--- START ---
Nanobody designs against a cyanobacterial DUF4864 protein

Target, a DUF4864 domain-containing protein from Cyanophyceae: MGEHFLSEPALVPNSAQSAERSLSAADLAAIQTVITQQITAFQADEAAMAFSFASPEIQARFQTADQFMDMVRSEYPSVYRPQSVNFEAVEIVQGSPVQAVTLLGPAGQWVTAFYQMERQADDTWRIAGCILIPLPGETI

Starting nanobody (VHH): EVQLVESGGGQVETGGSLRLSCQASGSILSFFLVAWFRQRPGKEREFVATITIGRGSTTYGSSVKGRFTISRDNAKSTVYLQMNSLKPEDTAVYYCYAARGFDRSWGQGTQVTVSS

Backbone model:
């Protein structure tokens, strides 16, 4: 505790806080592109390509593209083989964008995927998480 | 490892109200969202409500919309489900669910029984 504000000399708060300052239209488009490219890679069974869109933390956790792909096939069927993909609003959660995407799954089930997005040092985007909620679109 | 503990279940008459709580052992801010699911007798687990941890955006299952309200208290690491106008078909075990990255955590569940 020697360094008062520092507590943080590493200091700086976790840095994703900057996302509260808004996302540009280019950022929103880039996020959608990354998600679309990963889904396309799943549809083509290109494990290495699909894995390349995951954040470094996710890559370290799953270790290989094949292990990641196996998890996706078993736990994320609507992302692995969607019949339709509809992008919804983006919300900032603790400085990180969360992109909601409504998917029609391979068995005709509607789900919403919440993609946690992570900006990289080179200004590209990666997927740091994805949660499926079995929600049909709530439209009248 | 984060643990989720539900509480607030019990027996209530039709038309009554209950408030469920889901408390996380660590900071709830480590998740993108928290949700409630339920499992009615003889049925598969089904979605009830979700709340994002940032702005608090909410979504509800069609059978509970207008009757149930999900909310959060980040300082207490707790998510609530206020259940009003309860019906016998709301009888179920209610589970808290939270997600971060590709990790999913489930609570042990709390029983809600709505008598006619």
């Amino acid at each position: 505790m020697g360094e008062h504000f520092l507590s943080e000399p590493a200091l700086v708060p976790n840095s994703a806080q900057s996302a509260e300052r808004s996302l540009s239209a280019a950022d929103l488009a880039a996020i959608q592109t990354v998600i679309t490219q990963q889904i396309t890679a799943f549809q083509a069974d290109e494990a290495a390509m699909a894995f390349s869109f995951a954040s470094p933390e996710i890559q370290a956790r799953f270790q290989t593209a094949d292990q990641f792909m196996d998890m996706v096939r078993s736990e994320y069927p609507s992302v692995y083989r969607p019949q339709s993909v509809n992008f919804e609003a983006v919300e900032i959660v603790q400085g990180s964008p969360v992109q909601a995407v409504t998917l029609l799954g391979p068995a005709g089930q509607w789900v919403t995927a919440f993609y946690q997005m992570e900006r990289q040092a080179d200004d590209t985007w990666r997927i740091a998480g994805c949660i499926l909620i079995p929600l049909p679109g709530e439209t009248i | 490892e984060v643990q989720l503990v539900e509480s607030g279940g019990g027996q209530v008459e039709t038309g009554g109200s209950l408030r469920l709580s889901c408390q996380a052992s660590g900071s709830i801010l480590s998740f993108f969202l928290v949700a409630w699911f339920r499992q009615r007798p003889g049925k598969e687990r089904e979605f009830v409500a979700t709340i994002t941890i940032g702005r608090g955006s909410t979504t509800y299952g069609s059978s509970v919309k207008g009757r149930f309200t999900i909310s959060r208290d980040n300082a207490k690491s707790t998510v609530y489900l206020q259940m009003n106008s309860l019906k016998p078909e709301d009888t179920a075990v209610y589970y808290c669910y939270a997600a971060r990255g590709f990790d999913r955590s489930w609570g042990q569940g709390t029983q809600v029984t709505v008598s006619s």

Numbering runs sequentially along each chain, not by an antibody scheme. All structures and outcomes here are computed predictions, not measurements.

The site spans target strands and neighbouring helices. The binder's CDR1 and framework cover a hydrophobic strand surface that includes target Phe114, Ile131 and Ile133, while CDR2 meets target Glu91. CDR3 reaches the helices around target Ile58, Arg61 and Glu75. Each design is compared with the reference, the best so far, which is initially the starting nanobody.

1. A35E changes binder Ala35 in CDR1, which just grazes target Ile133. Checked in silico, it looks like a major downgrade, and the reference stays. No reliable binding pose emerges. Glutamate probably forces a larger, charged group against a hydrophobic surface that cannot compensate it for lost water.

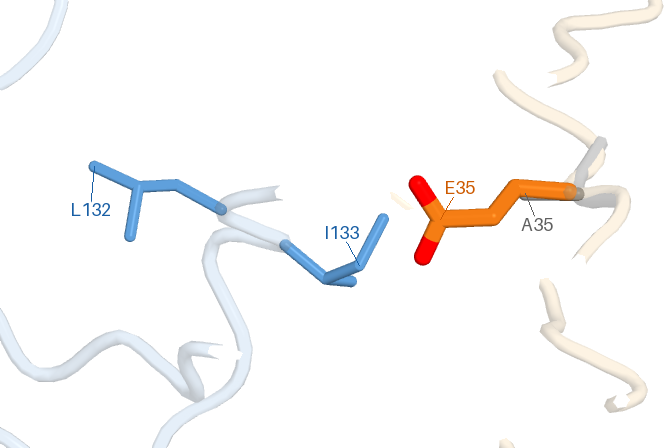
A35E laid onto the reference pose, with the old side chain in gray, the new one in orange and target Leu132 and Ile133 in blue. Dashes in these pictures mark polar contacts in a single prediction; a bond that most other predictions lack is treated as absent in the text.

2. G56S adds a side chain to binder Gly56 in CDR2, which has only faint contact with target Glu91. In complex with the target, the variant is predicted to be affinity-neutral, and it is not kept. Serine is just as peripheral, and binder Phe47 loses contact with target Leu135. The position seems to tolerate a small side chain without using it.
--- END ---
▶ [What is needed]
Go line by line through the material above and return each one that includes "which".

▶ [The completed task]
The site spans target strands and neighbouring helices. The binder's CDR1 and framework cover a hydrophobic strand surface that includes target Phe114, Ile131 and Ile133, while CDR2 meets target Glu91. CDR3 reaches the helices around target Ile58, Arg61 and Glu75. Each design is compared with the reference, the best so far, which is initially the starting nanobody.
1. A35E changes binder Ala35 in CDR1, which just grazes target Ile133. Checked in silico, it looks like a major downgrade, and the reference stays. No reliable binding pose emerges. Glutamate probably forces a larger, charged group against a hydrophobic surface that cannot compensate it for lost water.
2. G56S adds a side chain to binder Gly56 in CDR2, which has only faint contact with target Glu91. In complex with the target, the variant is predicted to be affinity-neutral, and it is not kept. Serine is just as peripheral, and binder Phe47 loses contact with target Leu135. The position seems to tolerate a small side chain without using it.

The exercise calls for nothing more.